The safeguards are designed to make sure all staff are familiar with the requirement that they be clear of the track before an athlete is allowed to slide. The ORDA supervisor is supposed to be in communication with the timing operator, who is required to make the “clear the track” announcement.
“ORDA’s risk manager routinely reviews the safety practices at ORDA facilities and we will continue to institute policies and practices that are designed to maximize the safety of everyone who works at, uses, or visits our venues,” Ruocco said.
The state Department of Labor inspected the track two weeks after the accident. The department cited ORDA a month later for failing to provide training to its bobsled run workers. The violation concerned crews assigned to service the track during operations, including engineering, grooming or maintenance.
The violation was identified as “willful” and was supposed to be abated “immediately.” Two years earlier, the labor department had cited ORDA for similar violations, according to documents in Yamada’s case file. The state labeled those earlier failures to train track workers as “serious” in September 2002. The citations were supposed to have been corrected by Oct. 13, 2002. In February 2004, ORDA produced a written policy that stated that all workers would be trained.

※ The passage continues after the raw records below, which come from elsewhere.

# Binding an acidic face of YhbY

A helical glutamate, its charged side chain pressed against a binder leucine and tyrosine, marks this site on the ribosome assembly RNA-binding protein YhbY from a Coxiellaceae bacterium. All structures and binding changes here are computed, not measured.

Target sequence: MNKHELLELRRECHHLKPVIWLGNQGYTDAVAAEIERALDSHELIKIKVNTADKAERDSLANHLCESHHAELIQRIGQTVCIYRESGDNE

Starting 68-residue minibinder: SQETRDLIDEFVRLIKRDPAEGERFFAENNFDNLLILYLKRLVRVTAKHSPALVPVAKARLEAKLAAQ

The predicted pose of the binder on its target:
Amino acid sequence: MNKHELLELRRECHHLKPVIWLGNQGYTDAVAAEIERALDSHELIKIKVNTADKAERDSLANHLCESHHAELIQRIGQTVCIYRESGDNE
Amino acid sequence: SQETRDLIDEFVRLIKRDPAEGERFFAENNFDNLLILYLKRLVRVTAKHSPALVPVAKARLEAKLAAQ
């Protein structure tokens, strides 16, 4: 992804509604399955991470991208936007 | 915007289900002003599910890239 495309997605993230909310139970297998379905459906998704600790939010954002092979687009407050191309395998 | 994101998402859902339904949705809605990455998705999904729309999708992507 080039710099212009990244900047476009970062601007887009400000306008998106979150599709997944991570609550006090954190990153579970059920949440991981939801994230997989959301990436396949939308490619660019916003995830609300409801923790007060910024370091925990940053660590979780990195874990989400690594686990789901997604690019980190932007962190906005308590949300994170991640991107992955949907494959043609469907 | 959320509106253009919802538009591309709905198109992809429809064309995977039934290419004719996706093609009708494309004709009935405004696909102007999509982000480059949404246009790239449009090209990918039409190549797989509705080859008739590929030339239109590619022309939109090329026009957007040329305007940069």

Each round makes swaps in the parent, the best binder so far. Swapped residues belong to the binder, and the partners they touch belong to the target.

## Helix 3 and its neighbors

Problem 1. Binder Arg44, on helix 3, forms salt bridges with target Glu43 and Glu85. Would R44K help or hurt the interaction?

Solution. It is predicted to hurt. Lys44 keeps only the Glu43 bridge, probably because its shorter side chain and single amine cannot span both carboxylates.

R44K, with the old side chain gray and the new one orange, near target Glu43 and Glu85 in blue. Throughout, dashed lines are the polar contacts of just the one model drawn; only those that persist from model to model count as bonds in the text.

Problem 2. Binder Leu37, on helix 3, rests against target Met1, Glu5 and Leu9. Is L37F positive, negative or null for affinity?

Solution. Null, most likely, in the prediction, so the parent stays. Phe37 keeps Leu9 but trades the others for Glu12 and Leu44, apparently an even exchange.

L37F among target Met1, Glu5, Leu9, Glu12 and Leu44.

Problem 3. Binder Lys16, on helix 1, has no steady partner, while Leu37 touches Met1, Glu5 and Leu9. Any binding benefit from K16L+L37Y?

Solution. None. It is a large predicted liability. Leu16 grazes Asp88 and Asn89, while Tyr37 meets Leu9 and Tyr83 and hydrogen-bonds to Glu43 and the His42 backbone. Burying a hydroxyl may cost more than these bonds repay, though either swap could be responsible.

The Van Hoevenberg facility had been scheduled to host this winter’s World Bobsled and Skeleton Championships. Because of travel restrictions related to the coronavirus pandemic, the event was moved to Germany.

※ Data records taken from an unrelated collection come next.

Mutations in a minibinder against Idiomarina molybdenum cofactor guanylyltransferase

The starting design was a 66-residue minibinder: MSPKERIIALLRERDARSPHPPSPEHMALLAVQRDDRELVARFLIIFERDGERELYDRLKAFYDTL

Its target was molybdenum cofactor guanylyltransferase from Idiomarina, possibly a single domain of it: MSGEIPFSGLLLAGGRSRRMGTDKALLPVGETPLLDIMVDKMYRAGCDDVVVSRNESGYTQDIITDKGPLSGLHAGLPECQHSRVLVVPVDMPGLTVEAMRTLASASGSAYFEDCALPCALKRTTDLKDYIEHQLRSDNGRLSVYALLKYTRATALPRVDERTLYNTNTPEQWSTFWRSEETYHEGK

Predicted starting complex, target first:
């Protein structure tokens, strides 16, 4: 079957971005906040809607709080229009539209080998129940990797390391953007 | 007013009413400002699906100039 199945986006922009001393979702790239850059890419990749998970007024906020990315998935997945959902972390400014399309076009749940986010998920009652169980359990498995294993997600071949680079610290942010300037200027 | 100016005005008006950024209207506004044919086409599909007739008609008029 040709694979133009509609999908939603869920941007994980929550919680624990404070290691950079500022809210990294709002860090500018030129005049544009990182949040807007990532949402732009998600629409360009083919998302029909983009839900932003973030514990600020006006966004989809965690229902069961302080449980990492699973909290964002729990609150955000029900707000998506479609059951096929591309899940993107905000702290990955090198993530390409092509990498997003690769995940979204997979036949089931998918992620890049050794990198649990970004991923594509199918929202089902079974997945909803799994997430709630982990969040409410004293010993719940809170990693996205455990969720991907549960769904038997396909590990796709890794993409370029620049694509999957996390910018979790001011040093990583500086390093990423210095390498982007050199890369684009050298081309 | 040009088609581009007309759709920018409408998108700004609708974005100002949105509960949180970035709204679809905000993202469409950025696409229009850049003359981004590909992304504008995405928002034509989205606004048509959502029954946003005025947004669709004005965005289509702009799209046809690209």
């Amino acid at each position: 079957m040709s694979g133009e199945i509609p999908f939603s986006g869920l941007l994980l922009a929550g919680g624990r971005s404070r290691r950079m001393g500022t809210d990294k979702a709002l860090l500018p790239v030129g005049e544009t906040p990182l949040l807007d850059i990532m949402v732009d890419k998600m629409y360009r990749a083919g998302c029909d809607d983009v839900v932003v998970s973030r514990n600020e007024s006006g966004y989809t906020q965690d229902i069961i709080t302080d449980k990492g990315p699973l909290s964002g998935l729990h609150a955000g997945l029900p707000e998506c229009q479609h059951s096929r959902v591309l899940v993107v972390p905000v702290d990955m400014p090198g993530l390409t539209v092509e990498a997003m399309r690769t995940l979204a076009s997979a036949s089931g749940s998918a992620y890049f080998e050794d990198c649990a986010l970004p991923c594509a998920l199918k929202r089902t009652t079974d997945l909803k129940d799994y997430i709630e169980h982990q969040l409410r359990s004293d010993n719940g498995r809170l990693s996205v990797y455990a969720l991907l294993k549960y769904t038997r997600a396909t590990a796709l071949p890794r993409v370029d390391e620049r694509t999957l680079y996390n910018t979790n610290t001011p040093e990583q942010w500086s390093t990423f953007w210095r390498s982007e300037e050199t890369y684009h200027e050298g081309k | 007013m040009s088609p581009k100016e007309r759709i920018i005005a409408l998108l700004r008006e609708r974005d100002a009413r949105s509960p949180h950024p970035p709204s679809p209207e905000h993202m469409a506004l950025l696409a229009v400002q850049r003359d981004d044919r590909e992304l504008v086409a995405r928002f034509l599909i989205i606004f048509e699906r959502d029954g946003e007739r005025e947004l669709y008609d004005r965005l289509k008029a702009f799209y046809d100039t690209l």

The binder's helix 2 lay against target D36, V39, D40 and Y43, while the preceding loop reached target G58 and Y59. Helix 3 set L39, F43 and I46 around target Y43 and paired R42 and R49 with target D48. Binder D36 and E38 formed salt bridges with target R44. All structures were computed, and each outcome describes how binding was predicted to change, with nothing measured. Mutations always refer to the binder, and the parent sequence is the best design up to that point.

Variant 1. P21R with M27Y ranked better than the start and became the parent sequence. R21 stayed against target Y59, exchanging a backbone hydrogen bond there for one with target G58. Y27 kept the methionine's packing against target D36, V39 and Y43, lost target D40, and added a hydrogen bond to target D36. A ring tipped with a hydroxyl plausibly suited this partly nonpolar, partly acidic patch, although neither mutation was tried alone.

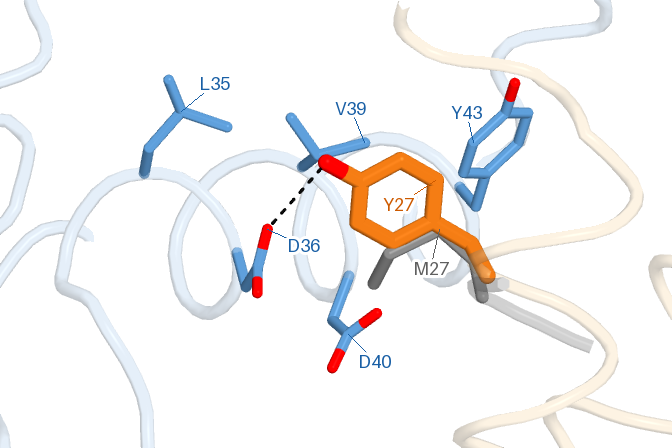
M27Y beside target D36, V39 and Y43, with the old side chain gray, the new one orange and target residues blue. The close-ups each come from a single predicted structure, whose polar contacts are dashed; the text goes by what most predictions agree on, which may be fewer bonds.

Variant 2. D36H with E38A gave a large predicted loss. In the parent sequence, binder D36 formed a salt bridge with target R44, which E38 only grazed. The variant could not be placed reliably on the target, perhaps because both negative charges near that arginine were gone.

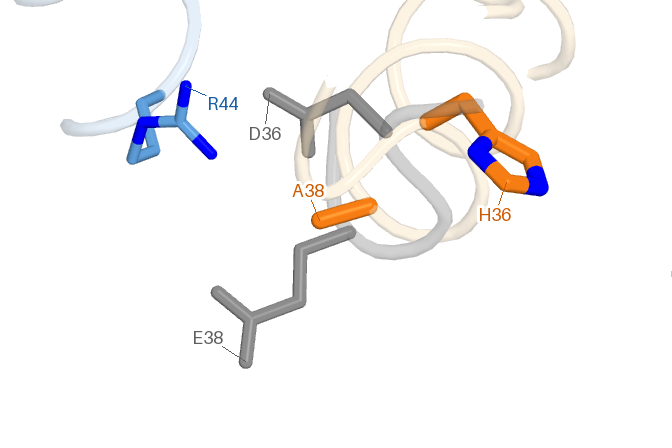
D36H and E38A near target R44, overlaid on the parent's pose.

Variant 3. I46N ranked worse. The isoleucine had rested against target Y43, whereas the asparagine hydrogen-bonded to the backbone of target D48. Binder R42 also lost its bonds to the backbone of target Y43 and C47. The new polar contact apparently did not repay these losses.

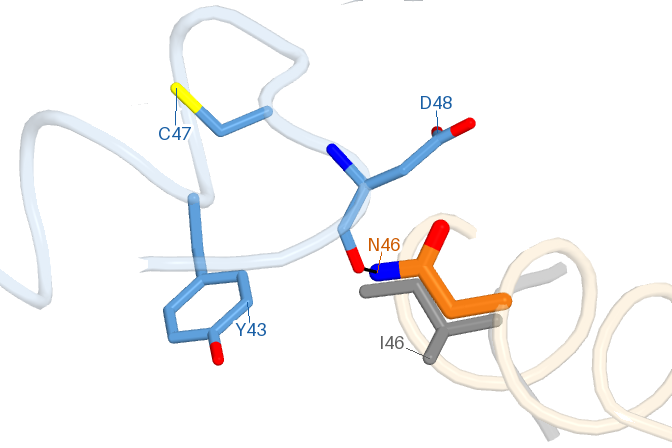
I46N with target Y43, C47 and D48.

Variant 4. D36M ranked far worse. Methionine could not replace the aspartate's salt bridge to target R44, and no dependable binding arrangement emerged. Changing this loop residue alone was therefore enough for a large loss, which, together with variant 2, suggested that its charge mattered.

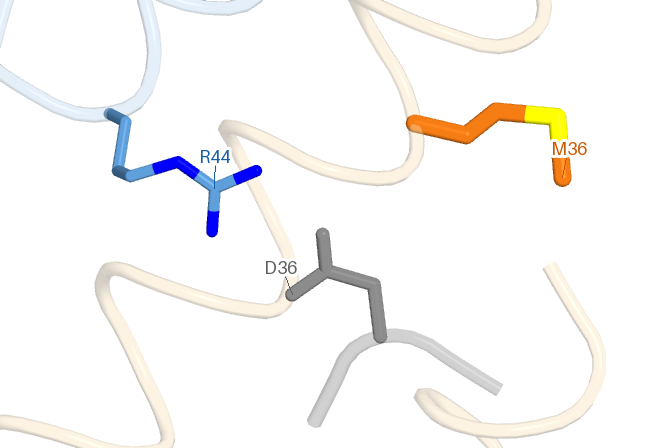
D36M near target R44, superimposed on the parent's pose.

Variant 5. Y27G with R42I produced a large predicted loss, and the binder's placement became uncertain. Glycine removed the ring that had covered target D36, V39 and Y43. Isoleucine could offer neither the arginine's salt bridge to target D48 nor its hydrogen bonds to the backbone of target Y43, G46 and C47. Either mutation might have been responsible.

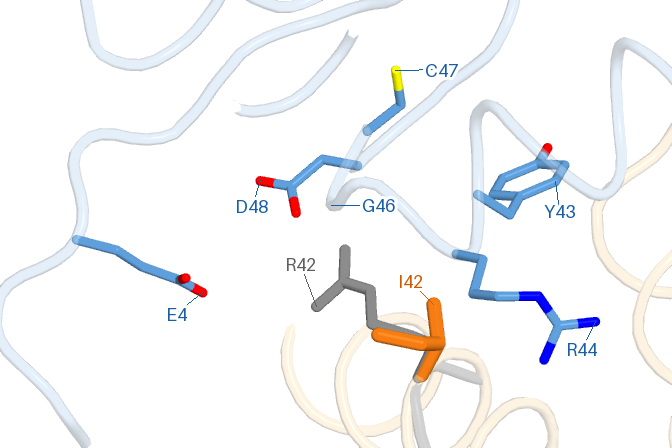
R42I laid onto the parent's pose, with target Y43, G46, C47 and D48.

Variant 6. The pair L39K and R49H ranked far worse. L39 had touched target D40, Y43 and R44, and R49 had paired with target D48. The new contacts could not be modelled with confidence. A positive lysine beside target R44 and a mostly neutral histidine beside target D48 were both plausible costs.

ORDA said it is allowed to discard injury reports after about five years. It responded to a Freedom of Information Law request for such documents since 2015 from events at the Nordic venue with 216 pages, each redacted, masking the nature of the accidents and injuries. Just a few words were not blacked out on each report. The documents show that ORDA recorded several injuries during the past five years involving international and domestic bobsled, luge and skeleton athletes in World Cup competitions, including during the February 2020 World Cup Para-Bobsleigh races.
The public records request, which also sought injury reports from 2004, did not turn up the documents for Yamada’s accident.
The authority self-insures for accidents on state properties. Yet its board recently voted to purchase a $1.225 million comprehensive insurance policy for property and liability and other coverages on non-state property on which ORDA manages activities. This 12-month policy partly reflects increased value of property and improvements to ORDA-run venues that now also include a coaster ride for recreational visitors at Van Hoevenberg. ORDA runs activities on 1,270 state acres at Van Hoevenberg and 323 acres of Town of North Elba land.